◆ Information shown:
——————
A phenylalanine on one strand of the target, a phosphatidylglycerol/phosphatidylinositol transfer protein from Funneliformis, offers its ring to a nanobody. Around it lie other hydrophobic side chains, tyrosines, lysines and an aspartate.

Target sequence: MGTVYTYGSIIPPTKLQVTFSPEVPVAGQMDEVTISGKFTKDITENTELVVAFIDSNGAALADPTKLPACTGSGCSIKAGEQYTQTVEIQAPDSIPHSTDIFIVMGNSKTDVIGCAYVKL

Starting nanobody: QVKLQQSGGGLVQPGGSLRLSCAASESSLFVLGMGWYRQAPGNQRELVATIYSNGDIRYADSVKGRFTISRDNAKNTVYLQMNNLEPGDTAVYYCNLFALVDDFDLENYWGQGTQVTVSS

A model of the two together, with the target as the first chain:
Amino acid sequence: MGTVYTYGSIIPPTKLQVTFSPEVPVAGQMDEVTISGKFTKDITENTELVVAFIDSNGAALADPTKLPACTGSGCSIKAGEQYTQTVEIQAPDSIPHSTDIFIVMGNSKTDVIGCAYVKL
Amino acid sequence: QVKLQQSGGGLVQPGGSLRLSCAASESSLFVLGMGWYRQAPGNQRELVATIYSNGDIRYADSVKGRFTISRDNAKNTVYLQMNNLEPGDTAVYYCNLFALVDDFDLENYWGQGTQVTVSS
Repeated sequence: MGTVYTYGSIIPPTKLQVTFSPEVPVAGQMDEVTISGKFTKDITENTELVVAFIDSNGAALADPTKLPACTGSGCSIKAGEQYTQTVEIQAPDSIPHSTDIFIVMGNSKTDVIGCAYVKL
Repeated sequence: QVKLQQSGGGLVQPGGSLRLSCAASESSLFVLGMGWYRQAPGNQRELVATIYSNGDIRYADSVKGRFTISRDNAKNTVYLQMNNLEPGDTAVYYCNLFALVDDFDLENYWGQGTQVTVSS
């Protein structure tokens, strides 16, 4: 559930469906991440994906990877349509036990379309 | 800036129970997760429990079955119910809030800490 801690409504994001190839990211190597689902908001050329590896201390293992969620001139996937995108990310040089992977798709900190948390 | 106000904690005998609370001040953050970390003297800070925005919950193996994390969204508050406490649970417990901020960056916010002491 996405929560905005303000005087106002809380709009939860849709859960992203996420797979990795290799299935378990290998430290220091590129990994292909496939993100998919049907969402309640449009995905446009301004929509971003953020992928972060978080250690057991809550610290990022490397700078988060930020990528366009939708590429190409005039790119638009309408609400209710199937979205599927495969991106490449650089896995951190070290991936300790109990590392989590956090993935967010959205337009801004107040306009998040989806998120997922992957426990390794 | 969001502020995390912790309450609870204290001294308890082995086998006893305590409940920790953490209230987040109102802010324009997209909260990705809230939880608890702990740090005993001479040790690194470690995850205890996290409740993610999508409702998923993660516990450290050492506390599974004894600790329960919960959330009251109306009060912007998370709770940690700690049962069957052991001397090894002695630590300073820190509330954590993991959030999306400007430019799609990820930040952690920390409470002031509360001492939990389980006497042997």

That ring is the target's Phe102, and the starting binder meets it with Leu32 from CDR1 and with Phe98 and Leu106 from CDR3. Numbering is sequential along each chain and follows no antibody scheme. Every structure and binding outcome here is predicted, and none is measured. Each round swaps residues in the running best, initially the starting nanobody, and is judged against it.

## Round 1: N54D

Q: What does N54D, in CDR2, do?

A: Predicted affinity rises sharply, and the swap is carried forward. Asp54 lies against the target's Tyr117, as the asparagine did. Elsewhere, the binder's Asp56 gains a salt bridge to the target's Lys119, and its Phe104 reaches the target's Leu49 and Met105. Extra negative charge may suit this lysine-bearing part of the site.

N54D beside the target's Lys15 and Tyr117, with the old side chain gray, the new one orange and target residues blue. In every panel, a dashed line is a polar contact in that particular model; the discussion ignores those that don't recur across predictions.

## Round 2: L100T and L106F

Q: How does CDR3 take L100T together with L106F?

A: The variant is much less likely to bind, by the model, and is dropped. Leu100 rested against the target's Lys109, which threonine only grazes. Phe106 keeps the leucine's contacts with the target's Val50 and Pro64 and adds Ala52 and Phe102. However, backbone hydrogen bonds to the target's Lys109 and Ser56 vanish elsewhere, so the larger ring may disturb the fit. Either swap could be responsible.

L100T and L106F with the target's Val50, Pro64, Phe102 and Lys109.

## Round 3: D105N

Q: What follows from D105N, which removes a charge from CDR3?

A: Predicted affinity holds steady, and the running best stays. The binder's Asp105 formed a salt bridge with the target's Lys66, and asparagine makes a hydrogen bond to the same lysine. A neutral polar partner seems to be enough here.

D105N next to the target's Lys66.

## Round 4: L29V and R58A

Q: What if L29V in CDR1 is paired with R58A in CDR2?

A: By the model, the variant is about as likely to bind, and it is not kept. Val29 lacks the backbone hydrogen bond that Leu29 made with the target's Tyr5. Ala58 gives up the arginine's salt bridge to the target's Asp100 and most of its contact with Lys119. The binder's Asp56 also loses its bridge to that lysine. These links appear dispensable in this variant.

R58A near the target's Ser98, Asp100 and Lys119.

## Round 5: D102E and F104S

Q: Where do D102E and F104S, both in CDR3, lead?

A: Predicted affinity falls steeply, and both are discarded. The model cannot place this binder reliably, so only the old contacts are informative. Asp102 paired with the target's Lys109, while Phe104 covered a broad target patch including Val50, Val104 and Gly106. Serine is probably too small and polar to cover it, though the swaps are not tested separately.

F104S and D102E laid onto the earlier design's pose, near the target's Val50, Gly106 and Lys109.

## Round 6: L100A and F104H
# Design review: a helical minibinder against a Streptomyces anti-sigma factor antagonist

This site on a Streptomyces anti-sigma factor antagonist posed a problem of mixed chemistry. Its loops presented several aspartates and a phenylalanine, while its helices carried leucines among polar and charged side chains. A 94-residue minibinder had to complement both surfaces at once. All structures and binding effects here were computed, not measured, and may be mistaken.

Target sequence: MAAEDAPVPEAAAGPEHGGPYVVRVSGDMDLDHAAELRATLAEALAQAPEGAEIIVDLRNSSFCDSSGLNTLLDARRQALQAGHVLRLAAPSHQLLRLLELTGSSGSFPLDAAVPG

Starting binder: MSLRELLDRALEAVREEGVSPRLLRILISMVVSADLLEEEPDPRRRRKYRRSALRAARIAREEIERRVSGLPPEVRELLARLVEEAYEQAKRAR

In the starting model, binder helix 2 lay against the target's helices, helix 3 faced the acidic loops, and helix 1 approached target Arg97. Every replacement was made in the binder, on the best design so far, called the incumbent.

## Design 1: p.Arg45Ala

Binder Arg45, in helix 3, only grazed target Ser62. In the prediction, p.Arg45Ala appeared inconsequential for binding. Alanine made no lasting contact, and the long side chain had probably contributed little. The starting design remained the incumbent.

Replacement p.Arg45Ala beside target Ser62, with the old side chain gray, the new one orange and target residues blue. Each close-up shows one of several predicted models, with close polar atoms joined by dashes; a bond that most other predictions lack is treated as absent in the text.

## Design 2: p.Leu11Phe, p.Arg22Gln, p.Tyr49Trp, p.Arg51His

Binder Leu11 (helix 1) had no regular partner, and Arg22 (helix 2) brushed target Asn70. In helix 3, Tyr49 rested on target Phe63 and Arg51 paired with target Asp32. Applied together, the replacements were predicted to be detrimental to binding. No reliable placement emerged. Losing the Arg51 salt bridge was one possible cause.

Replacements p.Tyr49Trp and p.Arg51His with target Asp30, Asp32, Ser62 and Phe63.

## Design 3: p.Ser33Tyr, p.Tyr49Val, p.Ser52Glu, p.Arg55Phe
——————
◆ What you need to do:
Copy the material above verbatim.

◆ Worked solution:
A phenylalanine on one strand of the target, a phosphatidylglycerol/phosphatidylinositol transfer protein from Funneliformis, offers its ring to a nanobody. Around it lie other hydrophobic side chains, tyrosines, lysines and an aspartate.

Target sequence: MGTVYTYGSIIPPTKLQVTFSPEVPVAGQMDEVTISGKFTKDITENTELVVAFIDSNGAALADPTKLPACTGSGCSIKAGEQYTQTVEIQAPDSIPHSTDIFIVMGNSKTDVIGCAYVKL

Starting nanobody: QVKLQQSGGGLVQPGGSLRLSCAASESSLFVLGMGWYRQAPGNQRELVATIYSNGDIRYADSVKGRFTISRDNAKNTVYLQMNNLEPGDTAVYYCNLFALVDDFDLENYWGQGTQVTVSS

A model of the two together, with the target as the first chain:
Amino acid sequence: MGTVYTYGSIIPPTKLQVTFSPEVPVAGQMDEVTISGKFTKDITENTELVVAFIDSNGAALADPTKLPACTGSGCSIKAGEQYTQTVEIQAPDSIPHSTDIFIVMGNSKTDVIGCAYVKL
Amino acid sequence: QVKLQQSGGGLVQPGGSLRLSCAASESSLFVLGMGWYRQAPGNQRELVATIYSNGDIRYADSVKGRFTISRDNAKNTVYLQMNNLEPGDTAVYYCNLFALVDDFDLENYWGQGTQVTVSS
Repeated sequence: MGTVYTYGSIIPPTKLQVTFSPEVPVAGQMDEVTISGKFTKDITENTELVVAFIDSNGAALADPTKLPACTGSGCSIKAGEQYTQTVEIQAPDSIPHSTDIFIVMGNSKTDVIGCAYVKL
Repeated sequence: QVKLQQSGGGLVQPGGSLRLSCAASESSLFVLGMGWYRQAPGNQRELVATIYSNGDIRYADSVKGRFTISRDNAKNTVYLQMNNLEPGDTAVYYCNLFALVDDFDLENYWGQGTQVTVSS
């Protein structure tokens, strides 16, 4: 559930469906991440994906990877349509036990379309 | 800036129970997760429990079955119910809030800490 801690409504994001190839990211190597689902908001050329590896201390293992969620001139996937995108990310040089992977798709900190948390 | 106000904690005998609370001040953050970390003297800070925005919950193996994390969204508050406490649970417990901020960056916010002491 996405929560905005303000005087106002809380709009939860849709859960992203996420797979990795290799299935378990290998430290220091590129990994292909496939993100998919049907969402309640449009995905446009301004929509971003953020992928972060978080250690057991809550610290990022490397700078988060930020990528366009939708590429190409005039790119638009309408609400209710199937979205599927495969991106490449650089896995951190070290991936300790109990590392989590956090993935967010959205337009801004107040306009998040989806998120997922992957426990390794 | 969001502020995390912790309450609870204290001294308890082995086998006893305590409940920790953490209230987040109102802010324009997209909260990705809230939880608890702990740090005993001479040790690194470690995850205890996290409740993610999508409702998923993660516990450290050492506390599974004894600790329960919960959330009251109306009060912007998370709770940690700690049962069957052991001397090894002695630590300073820190509330954590993991959030999306400007430019799609990820930040952690920390409470002031509360001492939990389980006497042997």

That ring is the target's Phe102, and the starting binder meets it with Leu32 from CDR1 and with Phe98 and Leu106 from CDR3. Numbering is sequential along each chain and follows no antibody scheme. Every structure and binding outcome here is predicted, and none is measured. Each round swaps residues in the running best, initially the starting nanobody, and is judged against it.

## Round 1: N54D

Q: What does N54D, in CDR2, do?

A: Predicted affinity rises sharply, and the swap is carried forward. Asp54 lies against the target's Tyr117, as the asparagine did. Elsewhere, the binder's Asp56 gains a salt bridge to the target's Lys119, and its Phe104 reaches the target's Leu49 and Met105. Extra negative charge may suit this lysine-bearing part of the site.

N54D beside the target's Lys15 and Tyr117, with the old side chain gray, the new one orange and target residues blue. In every panel, a dashed line is a polar contact in that particular model; the discussion ignores those that don't recur across predictions.

## Round 2: L100T and L106F

Q: How does CDR3 take L100T together with L106F?

A: The variant is much less likely to bind, by the model, and is dropped. Leu100 rested against the target's Lys109, which threonine only grazes. Phe106 keeps the leucine's contacts with the target's Val50 and Pro64 and adds Ala52 and Phe102. However, backbone hydrogen bonds to the target's Lys109 and Ser56 vanish elsewhere, so the larger ring may disturb the fit. Either swap could be responsible.

L100T and L106F with the target's Val50, Pro64, Phe102 and Lys109.

## Round 3: D105N

Q: What follows from D105N, which removes a charge from CDR3?

A: Predicted affinity holds steady, and the running best stays. The binder's Asp105 formed a salt bridge with the target's Lys66, and asparagine makes a hydrogen bond to the same lysine. A neutral polar partner seems to be enough here.

D105N next to the target's Lys66.

## Round 4: L29V and R58A

Q: What if L29V in CDR1 is paired with R58A in CDR2?

A: By the model, the variant is about as likely to bind, and it is not kept. Val29 lacks the backbone hydrogen bond that Leu29 made with the target's Tyr5. Ala58 gives up the arginine's salt bridge to the target's Asp100 and most of its contact with Lys119. The binder's Asp56 also loses its bridge to that lysine. These links appear dispensable in this variant.

R58A near the target's Ser98, Asp100 and Lys119.

## Round 5: D102E and F104S

Q: Where do D102E and F104S, both in CDR3, lead?

A: Predicted affinity falls steeply, and both are discarded. The model cannot place this binder reliably, so only the old contacts are informative. Asp102 paired with the target's Lys109, while Phe104 covered a broad target patch including Val50, Val104 and Gly106. Serine is probably too small and polar to cover it, though the swaps are not tested separately.

F104S and D102E laid onto the earlier design's pose, near the target's Val50, Gly106 and Lys109.

## Round 6: L100A and F104H
# Design review: a helical minibinder against a Streptomyces anti-sigma factor antagonist

This site on a Streptomyces anti-sigma factor antagonist posed a problem of mixed chemistry. Its loops presented several aspartates and a phenylalanine, while its helices carried leucines among polar and charged side chains. A 94-residue minibinder had to complement both surfaces at once. All structures and binding effects here were computed, not measured, and may be mistaken.

Target sequence: MAAEDAPVPEAAAGPEHGGPYVVRVSGDMDLDHAAELRATLAEALAQAPEGAEIIVDLRNSSFCDSSGLNTLLDARRQALQAGHVLRLAAPSHQLLRLLELTGSSGSFPLDAAVPG

Starting binder: MSLRELLDRALEAVREEGVSPRLLRILISMVVSADLLEEEPDPRRRRKYRRSALRAARIAREEIERRVSGLPPEVRELLARLVEEAYEQAKRAR

In the starting model, binder helix 2 lay against the target's helices, helix 3 faced the acidic loops, and helix 1 approached target Arg97. Every replacement was made in the binder, on the best design so far, called the incumbent.

## Design 1: p.Arg45Ala

Binder Arg45, in helix 3, only grazed target Ser62. In the prediction, p.Arg45Ala appeared inconsequential for binding. Alanine made no lasting contact, and the long side chain had probably contributed little. The starting design remained the incumbent.

Replacement p.Arg45Ala beside target Ser62, with the old side chain gray, the new one orange and target residues blue. Each close-up shows one of several predicted models, with close polar atoms joined by dashes; a bond that most other predictions lack is treated as absent in the text.

## Design 2: p.Leu11Phe, p.Arg22Gln, p.Tyr49Trp, p.Arg51His

Binder Leu11 (helix 1) had no regular partner, and Arg22 (helix 2) brushed target Asn70. In helix 3, Tyr49 rested on target Phe63 and Arg51 paired with target Asp32. Applied together, the replacements were predicted to be detrimental to binding. No reliable placement emerged. Losing the Arg51 salt bridge was one possible cause.

Replacements p.Tyr49Trp and p.Arg51His with target Asp30, Asp32, Ser62 and Phe63.

## Design 3: p.Ser33Tyr, p.Tyr49Val, p.Ser52Glu, p.Arg55Phe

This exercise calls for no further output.